Records excerpted from a collection:
··········
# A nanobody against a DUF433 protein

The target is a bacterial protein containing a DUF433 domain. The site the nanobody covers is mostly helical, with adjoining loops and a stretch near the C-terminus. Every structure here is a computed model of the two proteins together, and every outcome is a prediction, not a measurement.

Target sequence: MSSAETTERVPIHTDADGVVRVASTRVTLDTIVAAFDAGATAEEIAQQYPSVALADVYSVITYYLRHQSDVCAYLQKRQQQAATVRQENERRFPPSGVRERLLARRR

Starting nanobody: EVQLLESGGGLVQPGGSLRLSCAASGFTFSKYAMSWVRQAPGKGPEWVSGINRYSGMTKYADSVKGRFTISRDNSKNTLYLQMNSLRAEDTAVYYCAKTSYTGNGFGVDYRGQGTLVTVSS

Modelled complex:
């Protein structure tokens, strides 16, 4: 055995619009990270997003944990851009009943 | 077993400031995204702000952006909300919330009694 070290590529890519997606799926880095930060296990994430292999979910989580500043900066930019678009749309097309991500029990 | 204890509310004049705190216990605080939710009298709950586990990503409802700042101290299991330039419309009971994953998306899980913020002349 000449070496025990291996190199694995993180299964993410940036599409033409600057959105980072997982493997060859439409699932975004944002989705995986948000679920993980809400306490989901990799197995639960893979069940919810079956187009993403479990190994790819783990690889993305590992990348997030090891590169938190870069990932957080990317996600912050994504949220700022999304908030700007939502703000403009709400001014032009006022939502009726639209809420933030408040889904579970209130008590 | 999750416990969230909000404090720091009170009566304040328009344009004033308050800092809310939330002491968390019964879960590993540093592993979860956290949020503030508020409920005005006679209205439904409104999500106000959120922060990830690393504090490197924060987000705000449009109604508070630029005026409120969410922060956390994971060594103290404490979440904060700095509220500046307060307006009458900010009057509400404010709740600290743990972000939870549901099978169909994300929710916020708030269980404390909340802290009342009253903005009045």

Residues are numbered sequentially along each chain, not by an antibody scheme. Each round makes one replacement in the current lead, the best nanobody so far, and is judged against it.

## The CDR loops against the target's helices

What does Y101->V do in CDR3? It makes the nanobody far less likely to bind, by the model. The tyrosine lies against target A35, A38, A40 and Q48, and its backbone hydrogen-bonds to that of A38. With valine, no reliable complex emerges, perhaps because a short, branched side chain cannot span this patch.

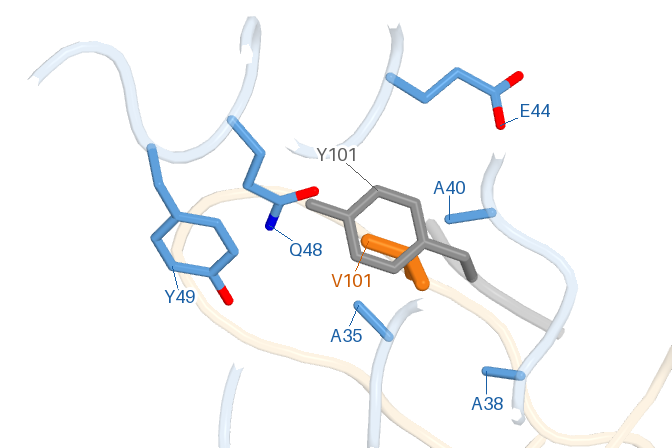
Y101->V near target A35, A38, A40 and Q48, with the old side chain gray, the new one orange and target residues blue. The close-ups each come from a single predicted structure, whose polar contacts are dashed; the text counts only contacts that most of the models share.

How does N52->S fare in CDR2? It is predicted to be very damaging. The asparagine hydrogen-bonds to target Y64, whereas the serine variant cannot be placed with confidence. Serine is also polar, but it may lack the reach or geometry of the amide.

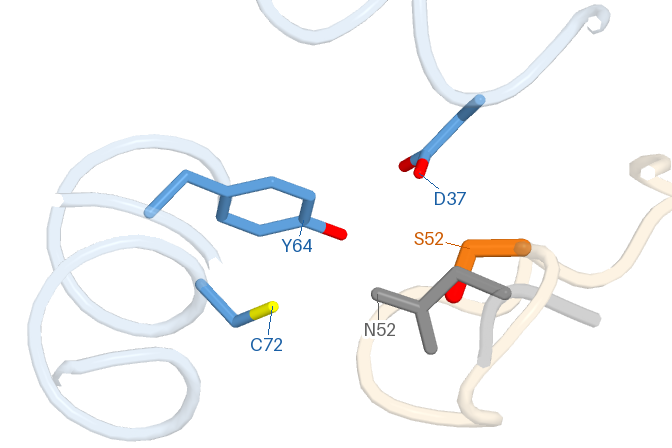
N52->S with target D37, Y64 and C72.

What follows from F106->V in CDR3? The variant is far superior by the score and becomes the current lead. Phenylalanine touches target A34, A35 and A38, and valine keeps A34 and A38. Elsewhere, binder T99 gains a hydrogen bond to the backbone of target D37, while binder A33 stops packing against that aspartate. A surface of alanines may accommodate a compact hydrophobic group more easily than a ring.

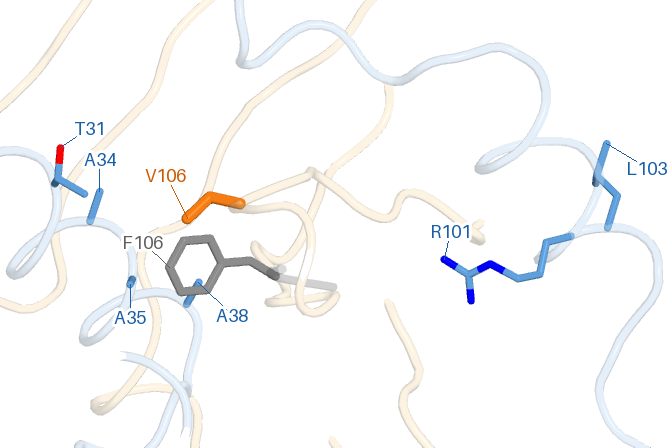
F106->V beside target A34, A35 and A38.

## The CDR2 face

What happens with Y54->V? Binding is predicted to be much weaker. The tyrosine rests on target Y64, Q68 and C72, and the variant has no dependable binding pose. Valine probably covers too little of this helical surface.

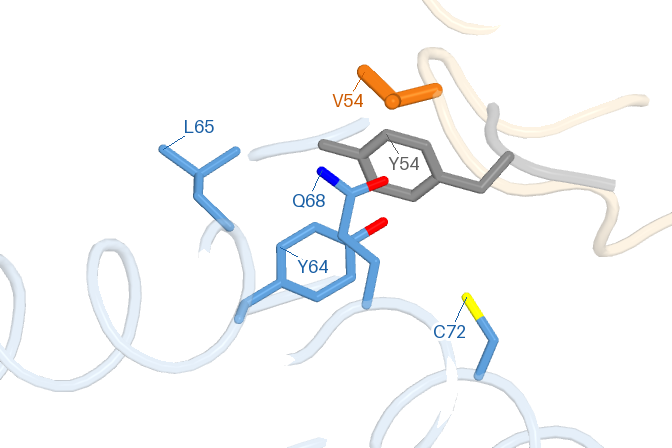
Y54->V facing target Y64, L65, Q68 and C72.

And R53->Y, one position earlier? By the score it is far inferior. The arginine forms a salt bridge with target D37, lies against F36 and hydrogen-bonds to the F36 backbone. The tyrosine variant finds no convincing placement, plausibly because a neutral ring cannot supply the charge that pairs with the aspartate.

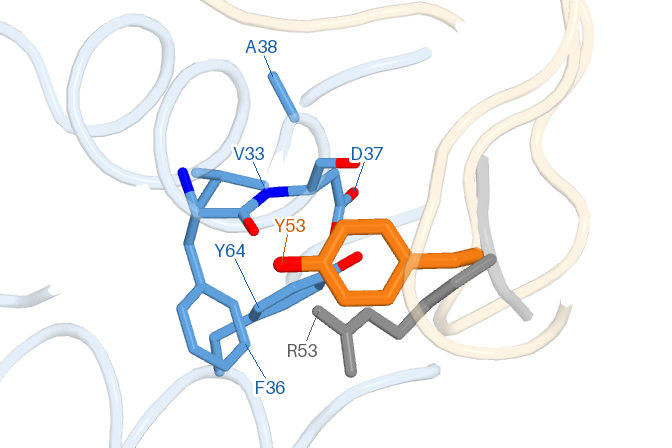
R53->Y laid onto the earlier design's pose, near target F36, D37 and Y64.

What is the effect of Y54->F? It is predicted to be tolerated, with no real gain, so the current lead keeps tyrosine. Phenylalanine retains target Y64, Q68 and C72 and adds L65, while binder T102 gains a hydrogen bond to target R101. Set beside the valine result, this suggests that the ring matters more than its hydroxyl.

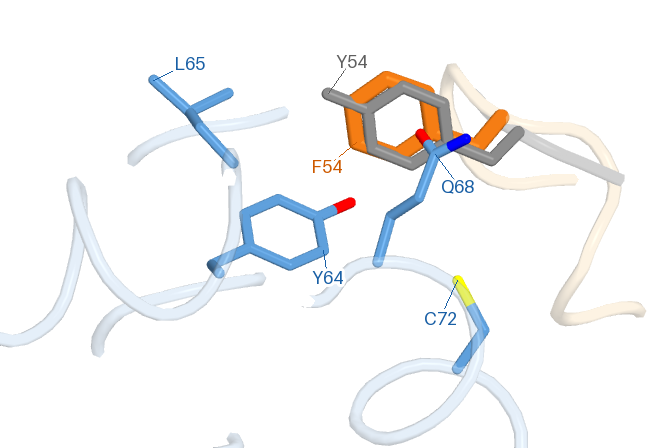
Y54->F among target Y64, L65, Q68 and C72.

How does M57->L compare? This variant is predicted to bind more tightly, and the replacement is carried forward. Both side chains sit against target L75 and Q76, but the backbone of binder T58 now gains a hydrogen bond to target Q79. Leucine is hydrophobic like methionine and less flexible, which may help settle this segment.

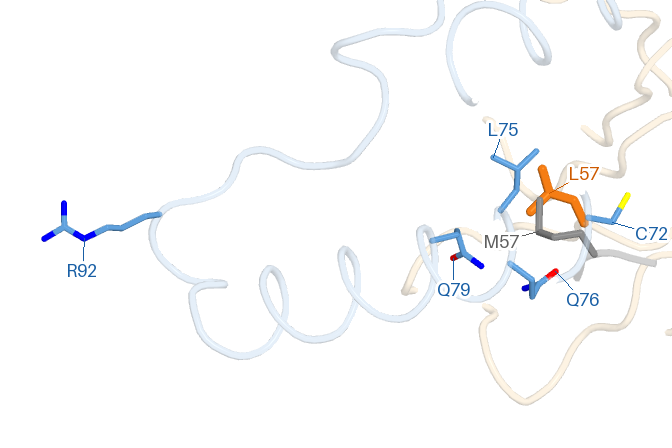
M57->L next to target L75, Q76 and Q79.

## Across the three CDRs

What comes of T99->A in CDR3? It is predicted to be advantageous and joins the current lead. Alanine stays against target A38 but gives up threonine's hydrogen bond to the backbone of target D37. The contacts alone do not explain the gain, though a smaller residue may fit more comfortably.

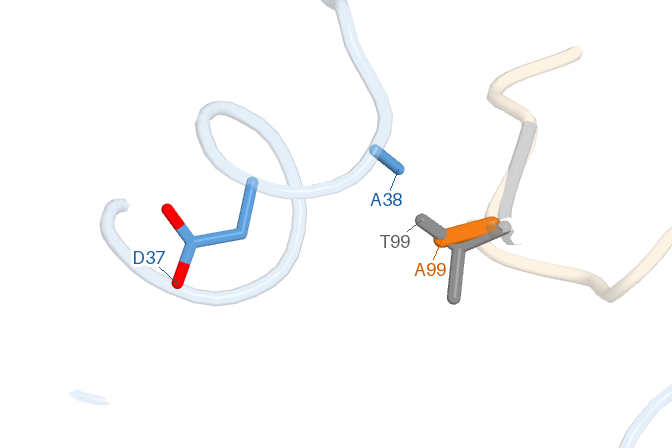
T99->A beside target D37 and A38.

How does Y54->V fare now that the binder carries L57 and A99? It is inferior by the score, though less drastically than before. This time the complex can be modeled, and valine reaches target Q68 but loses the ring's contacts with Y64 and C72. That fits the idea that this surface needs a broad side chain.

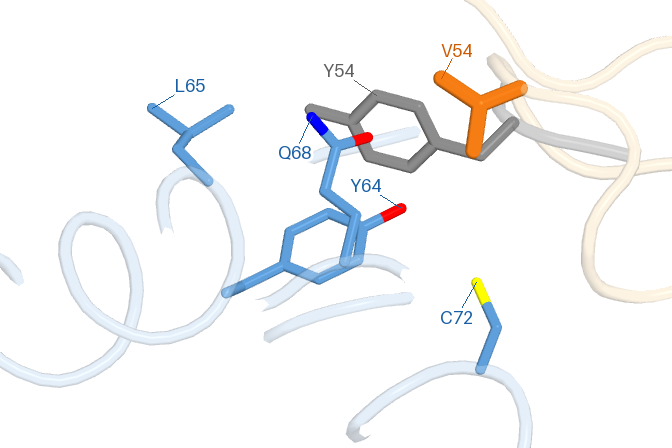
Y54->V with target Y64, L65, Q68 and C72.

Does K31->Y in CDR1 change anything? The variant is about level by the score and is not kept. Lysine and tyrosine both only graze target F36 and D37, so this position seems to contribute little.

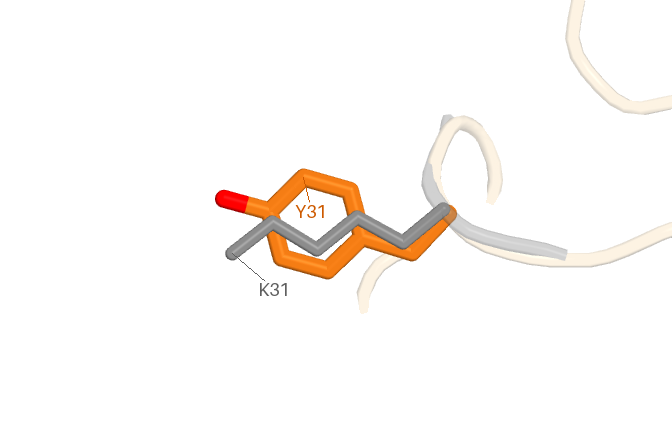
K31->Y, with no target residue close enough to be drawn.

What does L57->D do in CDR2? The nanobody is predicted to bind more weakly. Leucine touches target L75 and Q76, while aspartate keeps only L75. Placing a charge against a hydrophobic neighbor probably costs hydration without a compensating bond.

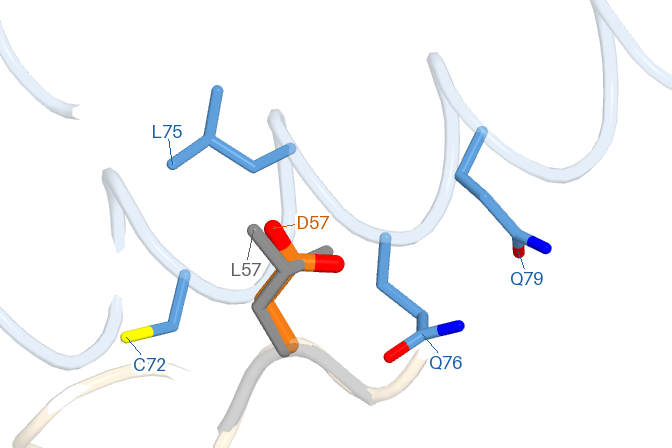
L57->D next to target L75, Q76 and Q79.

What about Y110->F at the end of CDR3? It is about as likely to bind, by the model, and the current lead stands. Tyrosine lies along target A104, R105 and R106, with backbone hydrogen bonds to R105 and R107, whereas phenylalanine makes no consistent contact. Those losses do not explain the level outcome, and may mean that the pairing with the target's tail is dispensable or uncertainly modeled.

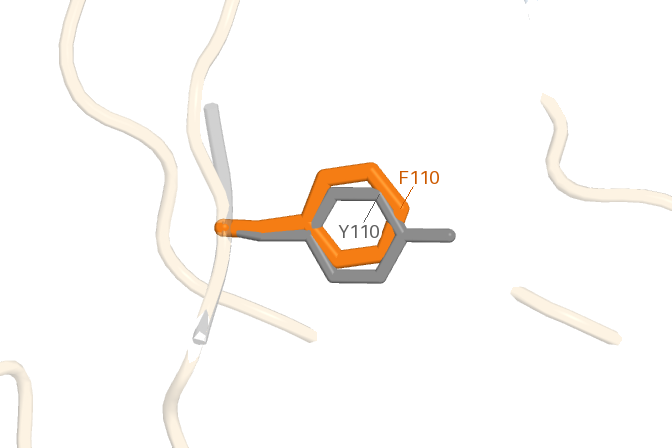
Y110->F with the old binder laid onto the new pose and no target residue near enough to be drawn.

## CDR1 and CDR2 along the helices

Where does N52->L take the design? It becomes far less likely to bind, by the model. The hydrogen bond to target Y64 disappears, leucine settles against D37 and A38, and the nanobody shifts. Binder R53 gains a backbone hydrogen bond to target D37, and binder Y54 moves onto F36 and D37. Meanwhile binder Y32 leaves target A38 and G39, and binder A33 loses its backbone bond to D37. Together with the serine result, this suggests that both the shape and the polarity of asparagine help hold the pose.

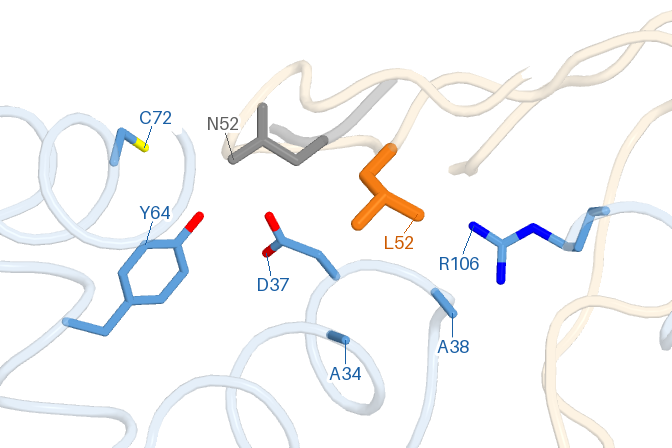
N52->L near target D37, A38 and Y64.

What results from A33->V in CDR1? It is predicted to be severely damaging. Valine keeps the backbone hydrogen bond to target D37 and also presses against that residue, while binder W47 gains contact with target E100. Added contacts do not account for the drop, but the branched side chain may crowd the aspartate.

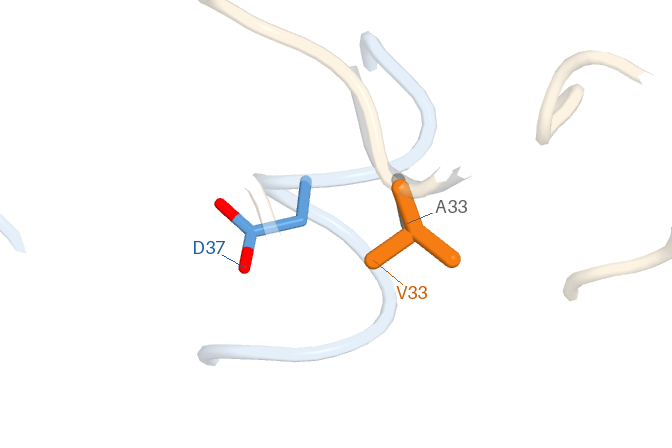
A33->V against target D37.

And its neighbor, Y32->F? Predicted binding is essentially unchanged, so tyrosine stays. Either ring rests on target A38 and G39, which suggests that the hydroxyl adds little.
··········
▶ **What is expected**
Nothing beyond the line containing "Residues are numbered" is to be output; the lines above, from the first one onward to that line, are to be transcribed exactly.

▶ **Output for this exercise**
# A nanobody against a DUF433 protein

The target is a bacterial protein containing a DUF433 domain. The site the nanobody covers is mostly helical, with adjoining loops and a stretch near the C-terminus. Every structure here is a computed model of the two proteins together, and every outcome is a prediction, not a measurement.

Target sequence: MSSAETTERVPIHTDADGVVRVASTRVTLDTIVAAFDAGATAEEIAQQYPSVALADVYSVITYYLRHQSDVCAYLQKRQQQAATVRQENERRFPPSGVRERLLARRR

Starting nanobody: EVQLLESGGGLVQPGGSLRLSCAASGFTFSKYAMSWVRQAPGKGPEWVSGINRYSGMTKYADSVKGRFTISRDNSKNTLYLQMNSLRAEDTAVYYCAKTSYTGNGFGVDYRGQGTLVTVSS

Modelled complex:
């Protein structure tokens, strides 16, 4: 055995619009990270997003944990851009009943 | 077993400031995204702000952006909300919330009694 070290590529890519997606799926880095930060296990994430292999979910989580500043900066930019678009749309097309991500029990 | 204890509310004049705190216990605080939710009298709950586990990503409802700042101290299991330039419309009971994953998306899980913020002349 000449070496025990291996190199694995993180299964993410940036599409033409600057959105980072997982493997060859439409699932975004944002989705995986948000679920993980809400306490989901990799197995639960893979069940919810079956187009993403479990190994790819783990690889993305590992990348997030090891590169938190870069990932957080990317996600912050994504949220700022999304908030700007939502703000403009709400001014032009006022939502009726639209809420933030408040889904579970209130008590 | 999750416990969230909000404090720091009170009566304040328009344009004033308050800092809310939330002491968390019964879960590993540093592993979860956290949020503030508020409920005005006679209205439904409104999500106000959120922060990830690393504090490197924060987000705000449009109604508070630029005026409120969410922060956390994971060594103290404490979440904060700095509220500046307060307006009458900010009057509400404010709740600290743990972000939870549901099978169909994300929710916020708030269980404390909340802290009342009253903005009045």

Residues are numbered sequentially along each chain, not by an antibody scheme. Each round makes one replacement in the current lead, the best nanobody so far, and is judged against it.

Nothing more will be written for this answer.